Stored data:
#####

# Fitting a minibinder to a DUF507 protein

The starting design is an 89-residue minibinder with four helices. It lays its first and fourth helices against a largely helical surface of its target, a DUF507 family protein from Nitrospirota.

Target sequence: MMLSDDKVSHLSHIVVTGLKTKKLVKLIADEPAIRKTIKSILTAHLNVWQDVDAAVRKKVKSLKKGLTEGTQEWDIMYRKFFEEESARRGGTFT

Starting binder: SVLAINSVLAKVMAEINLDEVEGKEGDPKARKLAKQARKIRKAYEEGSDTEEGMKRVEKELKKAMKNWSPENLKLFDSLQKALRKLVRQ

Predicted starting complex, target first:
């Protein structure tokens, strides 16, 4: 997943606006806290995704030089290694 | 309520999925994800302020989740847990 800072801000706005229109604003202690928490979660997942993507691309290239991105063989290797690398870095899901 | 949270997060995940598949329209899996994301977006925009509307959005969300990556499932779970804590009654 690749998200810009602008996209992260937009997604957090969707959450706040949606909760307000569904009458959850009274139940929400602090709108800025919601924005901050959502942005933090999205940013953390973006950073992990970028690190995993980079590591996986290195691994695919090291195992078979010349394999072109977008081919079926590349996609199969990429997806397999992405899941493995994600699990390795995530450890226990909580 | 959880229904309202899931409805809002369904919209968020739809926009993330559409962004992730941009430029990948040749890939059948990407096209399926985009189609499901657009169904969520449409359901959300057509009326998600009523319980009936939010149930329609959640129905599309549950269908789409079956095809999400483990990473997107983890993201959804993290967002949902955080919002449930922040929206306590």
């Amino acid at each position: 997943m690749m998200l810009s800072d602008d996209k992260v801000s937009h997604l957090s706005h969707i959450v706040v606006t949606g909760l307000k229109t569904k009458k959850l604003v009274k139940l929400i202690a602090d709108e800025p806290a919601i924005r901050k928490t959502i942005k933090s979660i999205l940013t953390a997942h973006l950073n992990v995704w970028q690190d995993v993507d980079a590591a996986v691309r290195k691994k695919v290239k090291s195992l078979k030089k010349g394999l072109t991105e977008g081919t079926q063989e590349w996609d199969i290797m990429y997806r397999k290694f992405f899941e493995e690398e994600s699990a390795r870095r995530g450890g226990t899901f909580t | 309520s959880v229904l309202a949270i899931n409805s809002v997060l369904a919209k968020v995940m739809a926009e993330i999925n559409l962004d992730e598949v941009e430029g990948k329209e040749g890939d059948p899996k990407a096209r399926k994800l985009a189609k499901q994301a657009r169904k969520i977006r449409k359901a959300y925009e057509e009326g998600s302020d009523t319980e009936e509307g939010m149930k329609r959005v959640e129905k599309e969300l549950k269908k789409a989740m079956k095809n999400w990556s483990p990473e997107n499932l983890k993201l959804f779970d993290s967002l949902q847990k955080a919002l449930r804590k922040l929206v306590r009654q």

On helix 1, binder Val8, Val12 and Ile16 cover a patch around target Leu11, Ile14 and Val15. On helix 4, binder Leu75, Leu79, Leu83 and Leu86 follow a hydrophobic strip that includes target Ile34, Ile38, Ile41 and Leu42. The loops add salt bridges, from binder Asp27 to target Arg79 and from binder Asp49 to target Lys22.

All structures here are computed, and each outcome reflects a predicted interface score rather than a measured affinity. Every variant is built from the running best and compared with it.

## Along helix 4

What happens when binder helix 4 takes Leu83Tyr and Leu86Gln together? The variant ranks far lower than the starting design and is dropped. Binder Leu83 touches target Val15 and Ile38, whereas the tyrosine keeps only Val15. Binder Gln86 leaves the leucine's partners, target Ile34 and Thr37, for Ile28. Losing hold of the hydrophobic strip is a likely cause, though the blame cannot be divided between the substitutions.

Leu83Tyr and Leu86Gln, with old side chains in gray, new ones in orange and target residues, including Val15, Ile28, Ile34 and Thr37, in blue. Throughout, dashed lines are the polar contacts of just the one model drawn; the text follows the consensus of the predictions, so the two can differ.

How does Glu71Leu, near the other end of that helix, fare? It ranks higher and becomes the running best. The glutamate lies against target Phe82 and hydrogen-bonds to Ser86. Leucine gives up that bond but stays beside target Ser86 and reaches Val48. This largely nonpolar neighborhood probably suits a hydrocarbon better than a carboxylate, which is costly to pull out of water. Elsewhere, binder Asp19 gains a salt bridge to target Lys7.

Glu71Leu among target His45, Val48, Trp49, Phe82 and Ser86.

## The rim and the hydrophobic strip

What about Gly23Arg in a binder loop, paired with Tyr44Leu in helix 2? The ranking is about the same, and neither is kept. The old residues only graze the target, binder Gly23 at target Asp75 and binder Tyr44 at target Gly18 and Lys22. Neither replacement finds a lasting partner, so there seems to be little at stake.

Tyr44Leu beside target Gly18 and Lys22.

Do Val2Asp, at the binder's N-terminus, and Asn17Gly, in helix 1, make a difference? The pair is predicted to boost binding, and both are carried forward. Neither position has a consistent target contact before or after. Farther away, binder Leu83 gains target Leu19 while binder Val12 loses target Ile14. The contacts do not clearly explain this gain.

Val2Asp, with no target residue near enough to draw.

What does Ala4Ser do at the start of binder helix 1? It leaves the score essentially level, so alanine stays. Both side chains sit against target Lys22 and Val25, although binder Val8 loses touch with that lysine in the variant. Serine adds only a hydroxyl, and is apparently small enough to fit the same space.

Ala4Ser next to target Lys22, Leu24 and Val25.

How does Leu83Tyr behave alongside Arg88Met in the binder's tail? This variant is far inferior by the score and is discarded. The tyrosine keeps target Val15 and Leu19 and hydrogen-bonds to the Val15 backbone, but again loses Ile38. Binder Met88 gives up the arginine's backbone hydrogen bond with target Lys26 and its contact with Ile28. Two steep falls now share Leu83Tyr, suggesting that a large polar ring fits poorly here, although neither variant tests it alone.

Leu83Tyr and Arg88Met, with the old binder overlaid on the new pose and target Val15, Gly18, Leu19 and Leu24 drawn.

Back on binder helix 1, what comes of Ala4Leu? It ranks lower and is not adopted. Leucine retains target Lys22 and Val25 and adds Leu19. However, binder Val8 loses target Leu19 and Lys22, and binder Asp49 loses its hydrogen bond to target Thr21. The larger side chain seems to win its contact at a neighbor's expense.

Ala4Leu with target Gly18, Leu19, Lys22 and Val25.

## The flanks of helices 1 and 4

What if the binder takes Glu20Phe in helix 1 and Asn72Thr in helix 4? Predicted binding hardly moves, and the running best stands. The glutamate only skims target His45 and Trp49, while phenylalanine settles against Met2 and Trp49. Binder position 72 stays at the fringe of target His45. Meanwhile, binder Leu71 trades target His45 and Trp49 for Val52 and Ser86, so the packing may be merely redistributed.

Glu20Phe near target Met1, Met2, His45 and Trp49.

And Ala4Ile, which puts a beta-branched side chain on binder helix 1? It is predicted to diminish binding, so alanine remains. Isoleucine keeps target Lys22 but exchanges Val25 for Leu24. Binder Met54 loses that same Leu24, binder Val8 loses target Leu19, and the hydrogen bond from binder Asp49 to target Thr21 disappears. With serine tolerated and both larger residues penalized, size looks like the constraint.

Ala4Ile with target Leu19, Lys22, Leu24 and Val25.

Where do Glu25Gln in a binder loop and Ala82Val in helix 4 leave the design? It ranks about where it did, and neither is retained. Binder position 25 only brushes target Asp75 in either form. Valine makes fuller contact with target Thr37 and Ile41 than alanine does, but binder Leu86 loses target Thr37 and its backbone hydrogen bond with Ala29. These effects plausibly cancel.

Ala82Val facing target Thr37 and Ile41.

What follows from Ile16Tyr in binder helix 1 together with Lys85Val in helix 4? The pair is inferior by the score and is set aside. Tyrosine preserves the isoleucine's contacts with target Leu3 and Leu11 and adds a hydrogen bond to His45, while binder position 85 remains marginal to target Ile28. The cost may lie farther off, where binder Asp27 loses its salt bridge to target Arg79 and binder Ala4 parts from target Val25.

#####

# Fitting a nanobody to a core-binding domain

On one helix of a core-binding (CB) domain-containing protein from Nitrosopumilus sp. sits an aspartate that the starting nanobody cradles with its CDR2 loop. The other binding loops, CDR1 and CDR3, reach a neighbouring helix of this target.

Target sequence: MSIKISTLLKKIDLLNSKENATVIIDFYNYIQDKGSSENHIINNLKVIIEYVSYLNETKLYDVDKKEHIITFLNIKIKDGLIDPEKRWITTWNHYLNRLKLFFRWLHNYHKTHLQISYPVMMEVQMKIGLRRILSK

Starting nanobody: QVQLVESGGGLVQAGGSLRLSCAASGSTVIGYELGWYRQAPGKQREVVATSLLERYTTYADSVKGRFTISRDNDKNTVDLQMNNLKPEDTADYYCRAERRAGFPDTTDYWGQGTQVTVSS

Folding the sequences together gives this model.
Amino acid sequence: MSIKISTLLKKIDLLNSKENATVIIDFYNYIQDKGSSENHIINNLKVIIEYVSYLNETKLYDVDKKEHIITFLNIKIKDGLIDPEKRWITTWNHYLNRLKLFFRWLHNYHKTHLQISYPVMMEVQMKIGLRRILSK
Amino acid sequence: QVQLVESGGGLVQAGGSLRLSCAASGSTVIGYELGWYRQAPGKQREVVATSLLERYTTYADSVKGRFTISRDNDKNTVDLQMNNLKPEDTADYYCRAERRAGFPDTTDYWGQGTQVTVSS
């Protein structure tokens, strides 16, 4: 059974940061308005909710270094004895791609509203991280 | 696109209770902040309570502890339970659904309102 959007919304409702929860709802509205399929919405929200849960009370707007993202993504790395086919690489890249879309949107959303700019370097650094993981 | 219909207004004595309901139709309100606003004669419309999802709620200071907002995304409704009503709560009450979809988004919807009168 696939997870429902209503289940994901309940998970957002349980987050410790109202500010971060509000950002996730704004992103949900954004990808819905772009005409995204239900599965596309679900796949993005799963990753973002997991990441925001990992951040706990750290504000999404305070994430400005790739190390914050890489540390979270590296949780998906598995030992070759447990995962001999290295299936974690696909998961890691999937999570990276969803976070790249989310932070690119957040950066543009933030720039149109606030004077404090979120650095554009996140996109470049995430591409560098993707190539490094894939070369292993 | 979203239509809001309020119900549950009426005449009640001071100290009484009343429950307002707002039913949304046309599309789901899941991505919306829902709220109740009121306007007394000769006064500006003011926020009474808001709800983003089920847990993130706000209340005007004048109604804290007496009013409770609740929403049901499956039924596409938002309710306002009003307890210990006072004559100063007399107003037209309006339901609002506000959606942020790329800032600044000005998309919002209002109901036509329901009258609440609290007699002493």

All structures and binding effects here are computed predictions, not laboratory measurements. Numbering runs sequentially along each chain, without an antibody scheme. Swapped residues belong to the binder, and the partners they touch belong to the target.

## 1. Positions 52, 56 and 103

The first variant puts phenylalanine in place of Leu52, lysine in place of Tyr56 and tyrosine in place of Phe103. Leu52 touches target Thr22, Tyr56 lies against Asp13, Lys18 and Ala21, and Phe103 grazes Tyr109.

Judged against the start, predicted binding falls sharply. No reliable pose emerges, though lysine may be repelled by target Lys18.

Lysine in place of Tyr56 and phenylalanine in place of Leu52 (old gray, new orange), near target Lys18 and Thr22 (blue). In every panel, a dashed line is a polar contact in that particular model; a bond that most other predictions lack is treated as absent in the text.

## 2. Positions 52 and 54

#####

| INSTRUCTIONS TO FOLLOW |
Please copy the lines in the records above between the one holding "Glu71Leu among target" and the one holding "Ala4Ser next to", inclusive, exactly and with no other line.

| RESULT BELOW |
Glu71Leu among target His45, Val48, Trp49, Phe82 and Ser86.

## The rim and the hydrophobic strip

What about Gly23Arg in a binder loop, paired with Tyr44Leu in helix 2? The ranking is about the same, and neither is kept. The old residues only graze the target, binder Gly23 at target Asp75 and binder Tyr44 at target Gly18 and Lys22. Neither replacement finds a lasting partner, so there seems to be little at stake.

Tyr44Leu beside target Gly18 and Lys22.

Do Val2Asp, at the binder's N-terminus, and Asn17Gly, in helix 1, make a difference? The pair is predicted to boost binding, and both are carried forward. Neither position has a consistent target contact before or after. Farther away, binder Leu83 gains target Leu19 while binder Val12 loses target Ile14. The contacts do not clearly explain this gain.

Val2Asp, with no target residue near enough to draw.

What does Ala4Ser do at the start of binder helix 1? It leaves the score essentially level, so alanine stays. Both side chains sit against target Lys22 and Val25, although binder Val8 loses touch with that lysine in the variant. Serine adds only a hydroxyl, and is apparently small enough to fit the same space.

Ala4Ser next to target Lys22, Leu24 and Val25.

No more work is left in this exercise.